Problem to solve: Count how many lines below contain the word "hydroxyl", then give that number alone.

(Stored data entries)
· · · · ·

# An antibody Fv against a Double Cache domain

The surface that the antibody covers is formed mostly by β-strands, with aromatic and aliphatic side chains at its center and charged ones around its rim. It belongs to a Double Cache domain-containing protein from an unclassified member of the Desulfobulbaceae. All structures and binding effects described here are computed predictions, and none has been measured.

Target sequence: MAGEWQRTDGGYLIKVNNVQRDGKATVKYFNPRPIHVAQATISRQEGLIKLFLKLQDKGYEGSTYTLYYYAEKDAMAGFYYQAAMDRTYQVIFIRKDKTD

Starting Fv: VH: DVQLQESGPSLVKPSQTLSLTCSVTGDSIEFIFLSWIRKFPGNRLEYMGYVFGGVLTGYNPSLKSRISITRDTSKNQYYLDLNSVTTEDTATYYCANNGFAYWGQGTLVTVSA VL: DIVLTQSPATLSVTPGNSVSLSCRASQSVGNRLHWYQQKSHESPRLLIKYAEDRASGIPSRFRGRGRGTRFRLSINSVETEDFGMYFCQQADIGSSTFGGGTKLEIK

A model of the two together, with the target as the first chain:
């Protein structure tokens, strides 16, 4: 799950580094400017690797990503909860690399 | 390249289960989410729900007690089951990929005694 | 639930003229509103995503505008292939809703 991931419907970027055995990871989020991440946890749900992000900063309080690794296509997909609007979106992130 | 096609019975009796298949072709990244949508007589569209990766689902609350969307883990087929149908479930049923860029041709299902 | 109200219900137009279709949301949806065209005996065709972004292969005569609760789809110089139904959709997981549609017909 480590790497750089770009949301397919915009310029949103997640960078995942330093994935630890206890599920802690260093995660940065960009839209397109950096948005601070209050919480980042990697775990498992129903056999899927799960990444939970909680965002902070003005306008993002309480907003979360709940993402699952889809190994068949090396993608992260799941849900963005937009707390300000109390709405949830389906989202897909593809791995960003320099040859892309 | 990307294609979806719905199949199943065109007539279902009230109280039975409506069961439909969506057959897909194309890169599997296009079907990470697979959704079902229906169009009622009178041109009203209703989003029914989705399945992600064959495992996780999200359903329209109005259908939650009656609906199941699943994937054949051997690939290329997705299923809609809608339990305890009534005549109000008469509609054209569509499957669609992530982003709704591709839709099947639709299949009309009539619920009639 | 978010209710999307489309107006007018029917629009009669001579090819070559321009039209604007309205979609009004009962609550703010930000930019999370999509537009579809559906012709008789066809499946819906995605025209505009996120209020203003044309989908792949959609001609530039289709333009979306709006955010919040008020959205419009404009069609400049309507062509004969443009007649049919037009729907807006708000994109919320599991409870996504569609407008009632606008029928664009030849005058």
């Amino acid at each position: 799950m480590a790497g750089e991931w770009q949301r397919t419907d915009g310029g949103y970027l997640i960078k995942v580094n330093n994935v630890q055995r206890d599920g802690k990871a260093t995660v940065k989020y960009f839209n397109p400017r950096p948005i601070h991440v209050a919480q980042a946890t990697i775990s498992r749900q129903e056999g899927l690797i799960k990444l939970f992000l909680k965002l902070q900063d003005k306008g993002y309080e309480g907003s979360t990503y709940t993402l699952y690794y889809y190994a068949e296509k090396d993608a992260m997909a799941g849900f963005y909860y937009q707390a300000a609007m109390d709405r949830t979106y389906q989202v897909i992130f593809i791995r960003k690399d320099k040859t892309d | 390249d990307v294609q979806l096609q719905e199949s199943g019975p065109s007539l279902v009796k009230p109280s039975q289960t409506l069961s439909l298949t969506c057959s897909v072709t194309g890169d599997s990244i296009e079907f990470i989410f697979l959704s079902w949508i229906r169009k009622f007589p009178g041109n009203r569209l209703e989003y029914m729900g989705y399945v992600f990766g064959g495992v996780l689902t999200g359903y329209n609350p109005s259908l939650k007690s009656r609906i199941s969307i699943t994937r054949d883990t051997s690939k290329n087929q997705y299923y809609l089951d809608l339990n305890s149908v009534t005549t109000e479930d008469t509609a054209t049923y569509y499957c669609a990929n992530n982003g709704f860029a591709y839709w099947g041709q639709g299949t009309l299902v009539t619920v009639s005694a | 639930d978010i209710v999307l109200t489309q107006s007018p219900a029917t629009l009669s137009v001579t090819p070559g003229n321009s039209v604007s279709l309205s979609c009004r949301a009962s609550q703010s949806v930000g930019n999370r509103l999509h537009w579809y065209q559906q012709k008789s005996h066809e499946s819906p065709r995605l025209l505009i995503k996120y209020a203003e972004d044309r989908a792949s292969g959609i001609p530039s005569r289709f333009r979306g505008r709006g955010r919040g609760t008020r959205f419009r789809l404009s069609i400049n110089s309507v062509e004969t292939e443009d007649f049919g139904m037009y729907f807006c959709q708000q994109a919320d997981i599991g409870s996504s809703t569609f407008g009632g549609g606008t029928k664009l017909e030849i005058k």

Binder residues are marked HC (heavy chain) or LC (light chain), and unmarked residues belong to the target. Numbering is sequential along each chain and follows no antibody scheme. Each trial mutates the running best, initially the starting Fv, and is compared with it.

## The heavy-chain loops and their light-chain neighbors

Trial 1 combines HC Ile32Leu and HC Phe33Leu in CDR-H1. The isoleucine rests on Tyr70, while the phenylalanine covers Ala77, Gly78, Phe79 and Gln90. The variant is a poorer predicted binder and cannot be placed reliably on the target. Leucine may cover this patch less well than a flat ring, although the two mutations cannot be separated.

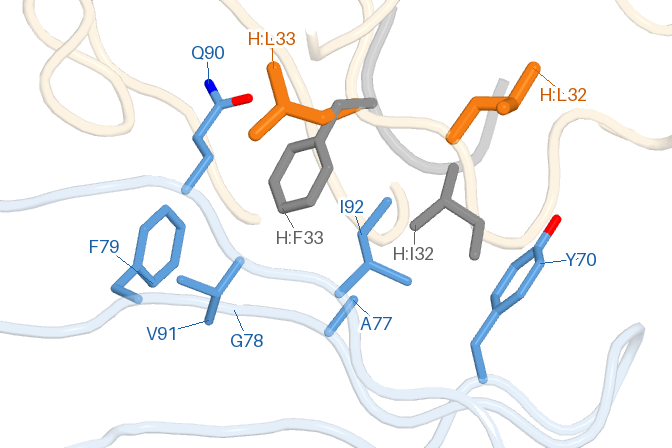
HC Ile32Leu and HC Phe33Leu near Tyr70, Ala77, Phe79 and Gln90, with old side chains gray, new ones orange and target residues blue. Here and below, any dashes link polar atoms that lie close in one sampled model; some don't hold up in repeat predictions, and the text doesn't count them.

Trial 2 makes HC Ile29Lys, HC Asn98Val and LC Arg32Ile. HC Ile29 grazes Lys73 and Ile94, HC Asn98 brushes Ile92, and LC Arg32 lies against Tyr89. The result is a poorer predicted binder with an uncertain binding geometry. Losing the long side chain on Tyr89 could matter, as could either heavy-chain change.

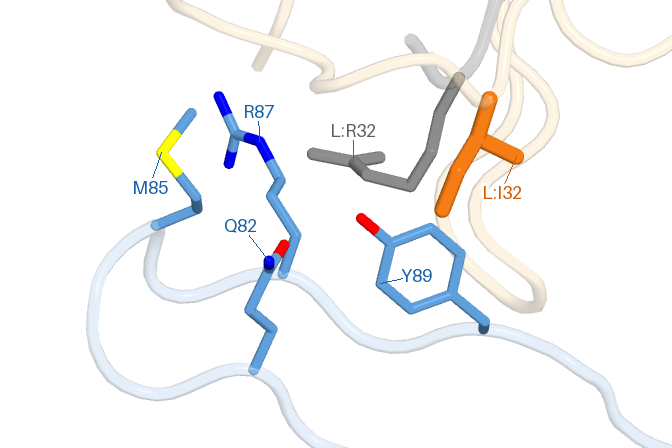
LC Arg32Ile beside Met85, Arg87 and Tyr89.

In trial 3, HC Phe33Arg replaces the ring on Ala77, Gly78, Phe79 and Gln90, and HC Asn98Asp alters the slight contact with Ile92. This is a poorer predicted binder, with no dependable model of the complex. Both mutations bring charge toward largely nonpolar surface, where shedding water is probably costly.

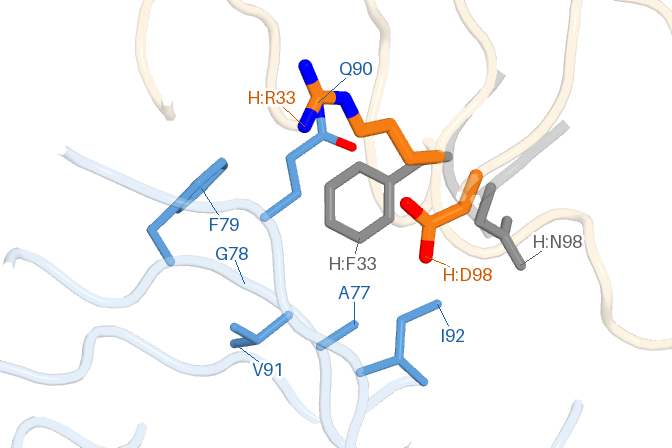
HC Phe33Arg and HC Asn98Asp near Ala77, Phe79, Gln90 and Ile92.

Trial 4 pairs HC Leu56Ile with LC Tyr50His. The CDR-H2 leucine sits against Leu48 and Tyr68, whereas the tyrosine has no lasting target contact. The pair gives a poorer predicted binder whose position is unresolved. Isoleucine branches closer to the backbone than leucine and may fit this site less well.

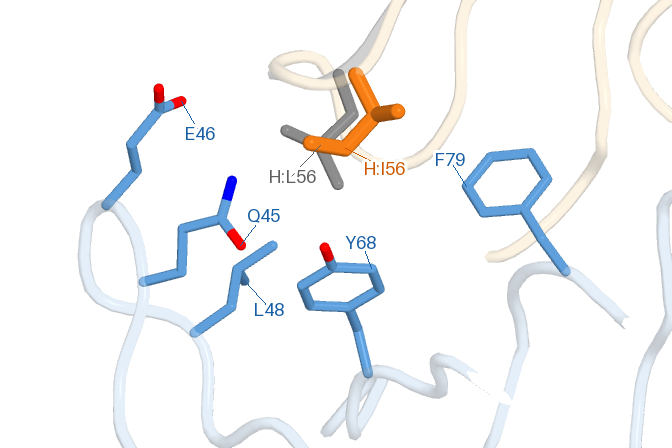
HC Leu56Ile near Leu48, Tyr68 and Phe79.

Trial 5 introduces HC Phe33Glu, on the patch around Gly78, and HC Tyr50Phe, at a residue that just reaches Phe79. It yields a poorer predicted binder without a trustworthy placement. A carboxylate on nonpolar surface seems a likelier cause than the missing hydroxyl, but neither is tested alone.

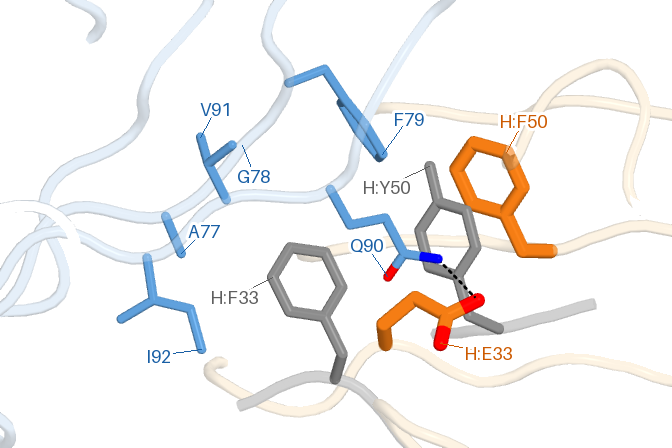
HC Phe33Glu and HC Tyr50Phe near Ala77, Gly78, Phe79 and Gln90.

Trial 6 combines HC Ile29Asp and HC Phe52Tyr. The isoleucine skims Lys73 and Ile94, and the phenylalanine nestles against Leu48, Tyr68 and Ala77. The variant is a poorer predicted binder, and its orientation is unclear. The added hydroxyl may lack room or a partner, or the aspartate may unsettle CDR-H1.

· · · · ·

Answer box: 2